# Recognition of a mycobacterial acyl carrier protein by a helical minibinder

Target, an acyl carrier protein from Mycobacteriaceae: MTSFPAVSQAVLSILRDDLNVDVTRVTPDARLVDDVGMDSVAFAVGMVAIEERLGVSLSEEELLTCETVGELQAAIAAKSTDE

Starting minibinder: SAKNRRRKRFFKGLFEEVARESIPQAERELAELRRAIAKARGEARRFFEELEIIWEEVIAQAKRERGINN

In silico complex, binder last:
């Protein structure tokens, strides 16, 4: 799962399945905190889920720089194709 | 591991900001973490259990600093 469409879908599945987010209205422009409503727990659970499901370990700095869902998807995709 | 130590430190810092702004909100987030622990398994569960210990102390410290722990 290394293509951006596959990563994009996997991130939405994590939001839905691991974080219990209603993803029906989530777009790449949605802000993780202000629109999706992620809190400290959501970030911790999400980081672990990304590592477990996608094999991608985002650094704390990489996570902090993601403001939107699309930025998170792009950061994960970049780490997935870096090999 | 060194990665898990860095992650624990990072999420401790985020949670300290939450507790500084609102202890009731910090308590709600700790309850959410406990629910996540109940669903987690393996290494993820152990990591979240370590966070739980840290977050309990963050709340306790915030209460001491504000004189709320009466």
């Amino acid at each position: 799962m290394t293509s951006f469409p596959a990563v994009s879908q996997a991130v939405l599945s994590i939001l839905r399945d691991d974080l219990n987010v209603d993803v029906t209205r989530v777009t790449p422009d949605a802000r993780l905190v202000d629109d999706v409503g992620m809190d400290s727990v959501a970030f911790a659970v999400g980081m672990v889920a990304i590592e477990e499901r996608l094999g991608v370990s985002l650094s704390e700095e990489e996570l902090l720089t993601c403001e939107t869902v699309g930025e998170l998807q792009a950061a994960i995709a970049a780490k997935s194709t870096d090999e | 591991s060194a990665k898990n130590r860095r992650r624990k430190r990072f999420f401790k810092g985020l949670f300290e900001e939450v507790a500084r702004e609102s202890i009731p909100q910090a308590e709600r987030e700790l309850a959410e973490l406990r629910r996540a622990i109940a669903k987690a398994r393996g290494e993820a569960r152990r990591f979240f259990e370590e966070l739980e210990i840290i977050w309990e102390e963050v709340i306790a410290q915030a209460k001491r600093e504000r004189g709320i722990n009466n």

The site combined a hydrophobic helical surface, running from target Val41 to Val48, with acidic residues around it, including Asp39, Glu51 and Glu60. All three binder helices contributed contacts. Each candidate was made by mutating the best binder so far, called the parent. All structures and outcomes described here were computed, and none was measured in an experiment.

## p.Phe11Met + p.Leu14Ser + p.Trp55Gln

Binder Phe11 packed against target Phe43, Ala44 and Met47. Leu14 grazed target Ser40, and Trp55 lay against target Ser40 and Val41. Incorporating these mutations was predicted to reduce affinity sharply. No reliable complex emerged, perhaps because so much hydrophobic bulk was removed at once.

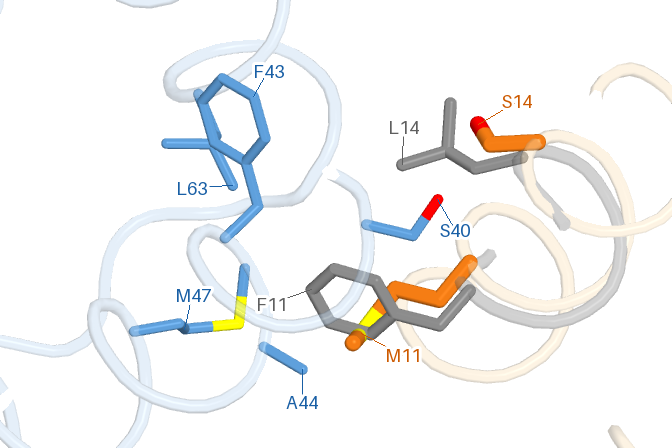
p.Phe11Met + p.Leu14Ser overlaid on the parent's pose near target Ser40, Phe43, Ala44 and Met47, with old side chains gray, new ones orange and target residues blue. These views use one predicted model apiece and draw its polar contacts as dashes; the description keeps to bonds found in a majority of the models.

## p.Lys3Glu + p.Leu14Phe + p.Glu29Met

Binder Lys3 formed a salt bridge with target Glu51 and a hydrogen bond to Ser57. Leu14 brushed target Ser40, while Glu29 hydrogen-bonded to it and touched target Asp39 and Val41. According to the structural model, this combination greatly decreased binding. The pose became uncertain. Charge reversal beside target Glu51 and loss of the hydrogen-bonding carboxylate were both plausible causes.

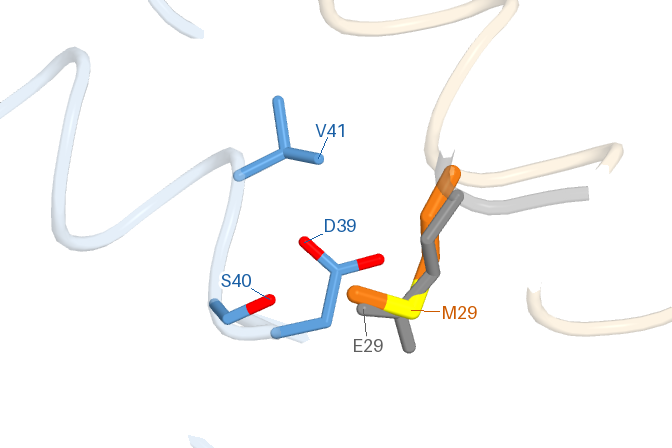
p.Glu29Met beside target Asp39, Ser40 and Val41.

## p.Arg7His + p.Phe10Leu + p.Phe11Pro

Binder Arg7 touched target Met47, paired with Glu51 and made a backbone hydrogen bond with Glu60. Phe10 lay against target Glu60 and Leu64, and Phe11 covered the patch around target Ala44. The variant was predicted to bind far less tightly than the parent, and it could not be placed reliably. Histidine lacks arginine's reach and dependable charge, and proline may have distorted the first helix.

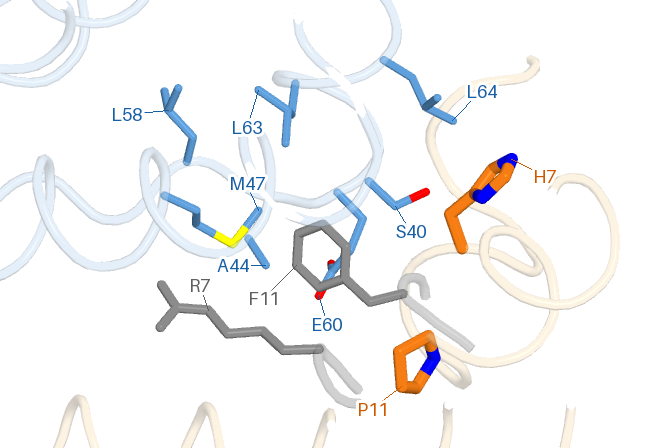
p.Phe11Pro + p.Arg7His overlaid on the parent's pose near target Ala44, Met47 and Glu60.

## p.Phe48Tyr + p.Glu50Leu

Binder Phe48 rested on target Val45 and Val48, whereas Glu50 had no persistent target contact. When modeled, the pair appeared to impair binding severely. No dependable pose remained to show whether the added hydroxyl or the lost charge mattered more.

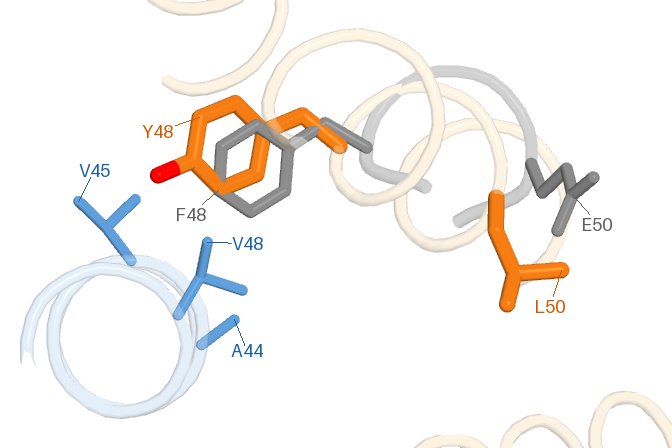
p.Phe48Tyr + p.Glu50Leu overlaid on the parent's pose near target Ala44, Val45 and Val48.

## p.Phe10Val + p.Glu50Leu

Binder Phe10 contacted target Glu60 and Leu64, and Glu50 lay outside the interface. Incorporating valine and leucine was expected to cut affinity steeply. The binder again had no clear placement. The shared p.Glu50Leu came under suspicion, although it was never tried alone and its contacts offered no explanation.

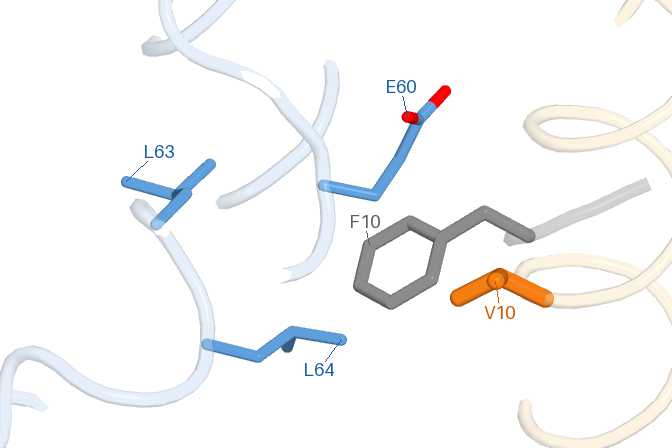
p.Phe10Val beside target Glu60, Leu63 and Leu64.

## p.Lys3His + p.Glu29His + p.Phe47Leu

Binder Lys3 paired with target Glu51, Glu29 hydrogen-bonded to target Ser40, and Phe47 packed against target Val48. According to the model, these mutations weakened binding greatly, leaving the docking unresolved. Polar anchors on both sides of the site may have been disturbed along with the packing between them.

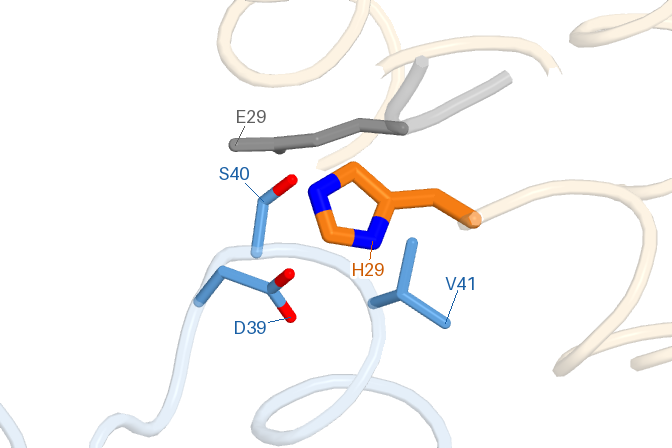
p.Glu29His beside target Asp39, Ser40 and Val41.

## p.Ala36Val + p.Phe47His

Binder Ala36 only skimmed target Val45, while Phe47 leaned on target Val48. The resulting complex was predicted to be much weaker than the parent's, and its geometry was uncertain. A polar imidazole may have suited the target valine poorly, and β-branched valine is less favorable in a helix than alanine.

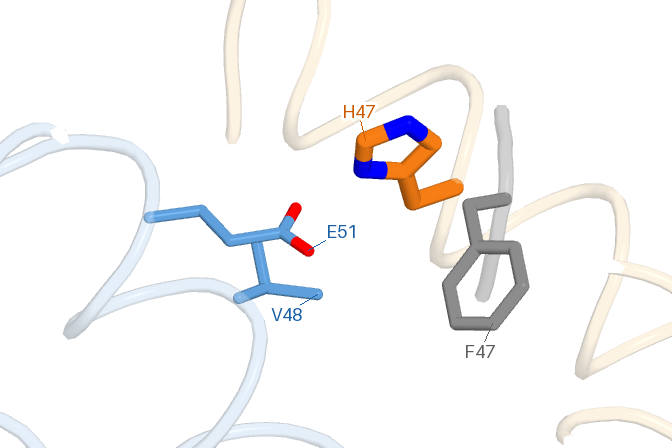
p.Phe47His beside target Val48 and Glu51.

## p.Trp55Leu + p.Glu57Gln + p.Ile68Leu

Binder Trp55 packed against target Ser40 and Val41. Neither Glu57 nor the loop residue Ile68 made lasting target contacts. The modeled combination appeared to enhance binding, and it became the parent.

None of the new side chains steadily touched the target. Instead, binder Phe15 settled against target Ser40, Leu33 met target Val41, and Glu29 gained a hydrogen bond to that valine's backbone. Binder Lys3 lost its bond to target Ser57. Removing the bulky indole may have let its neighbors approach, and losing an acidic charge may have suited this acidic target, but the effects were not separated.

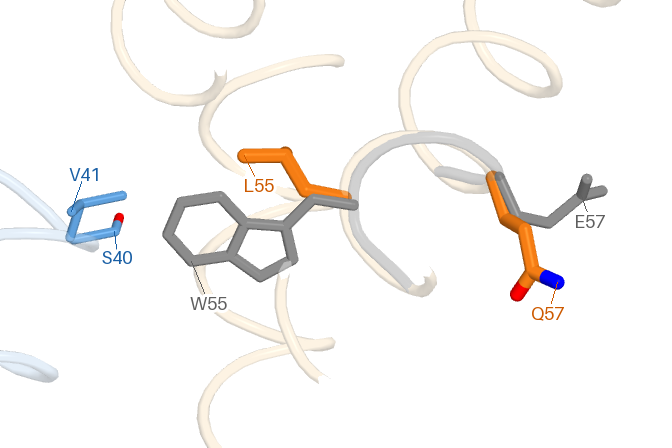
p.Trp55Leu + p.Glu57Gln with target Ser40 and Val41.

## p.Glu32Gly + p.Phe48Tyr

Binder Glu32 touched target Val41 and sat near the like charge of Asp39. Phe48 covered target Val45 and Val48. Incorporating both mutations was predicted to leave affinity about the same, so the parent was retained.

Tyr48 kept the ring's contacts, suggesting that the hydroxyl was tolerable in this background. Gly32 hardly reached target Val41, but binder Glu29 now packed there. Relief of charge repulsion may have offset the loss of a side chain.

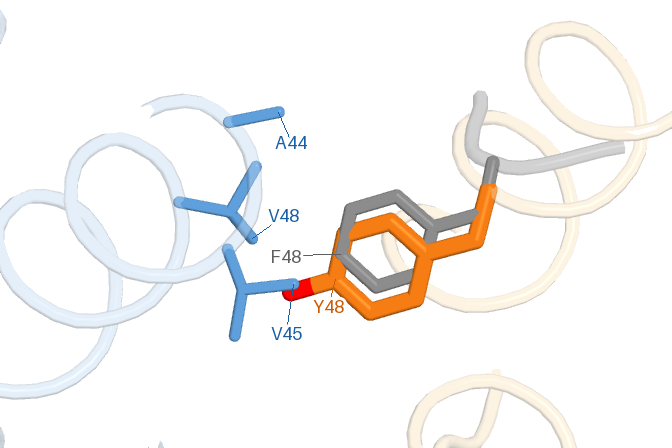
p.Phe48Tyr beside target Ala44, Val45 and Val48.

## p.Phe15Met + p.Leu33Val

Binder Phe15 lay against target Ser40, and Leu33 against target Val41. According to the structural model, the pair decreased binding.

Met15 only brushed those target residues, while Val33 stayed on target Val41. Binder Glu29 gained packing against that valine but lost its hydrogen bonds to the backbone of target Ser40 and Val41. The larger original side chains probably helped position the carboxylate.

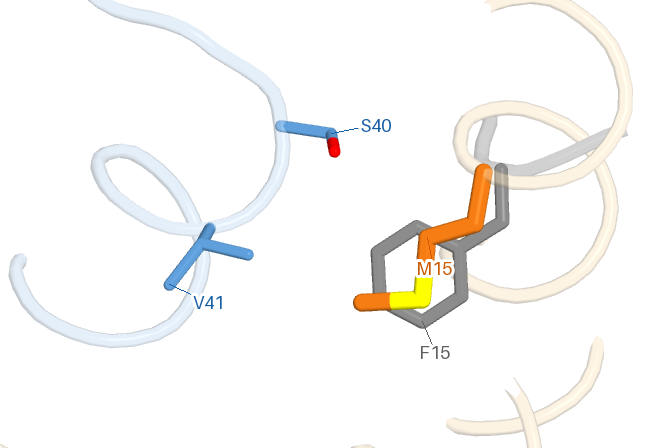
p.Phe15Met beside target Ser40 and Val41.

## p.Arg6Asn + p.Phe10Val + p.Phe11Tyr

***

From the start of the data to the line that holds "structure tokens, strides", retype each line exactly, with both ends included.

Response:
# Recognition of a mycobacterial acyl carrier protein by a helical minibinder

Target, an acyl carrier protein from Mycobacteriaceae: MTSFPAVSQAVLSILRDDLNVDVTRVTPDARLVDDVGMDSVAFAVGMVAIEERLGVSLSEEELLTCETVGELQAAIAAKSTDE

Starting minibinder: SAKNRRRKRFFKGLFEEVARESIPQAERELAELRRAIAKARGEARRFFEELEIIWEEVIAQAKRERGINN

In silico complex, binder last:
């Protein structure tokens, strides 16, 4: 799962399945905190889920720089194709 | 591991900001973490259990600093 469409879908599945987010209205422009409503727990659970499901370990700095869902998807995709 | 130590430190810092702004909100987030622990398994569960210990102390410290722990 290394293509951006596959990563994009996997991130939405994590939001839905691991974080219990209603993803029906989530777009790449949605802000993780202000629109999706992620809190400290959501970030911790999400980081672990990304590592477990996608094999991608985002650094704390990489996570902090993601403001939107699309930025998170792009950061994960970049780490997935870096090999 | 060194990665898990860095992650624990990072999420401790985020949670300290939450507790500084609102202890009731910090308590709600700790309850959410406990629910996540109940669903987690393996290494993820152990990591979240370590966070739980840290977050309990963050709340306790915030209460001491504000004189709320009466």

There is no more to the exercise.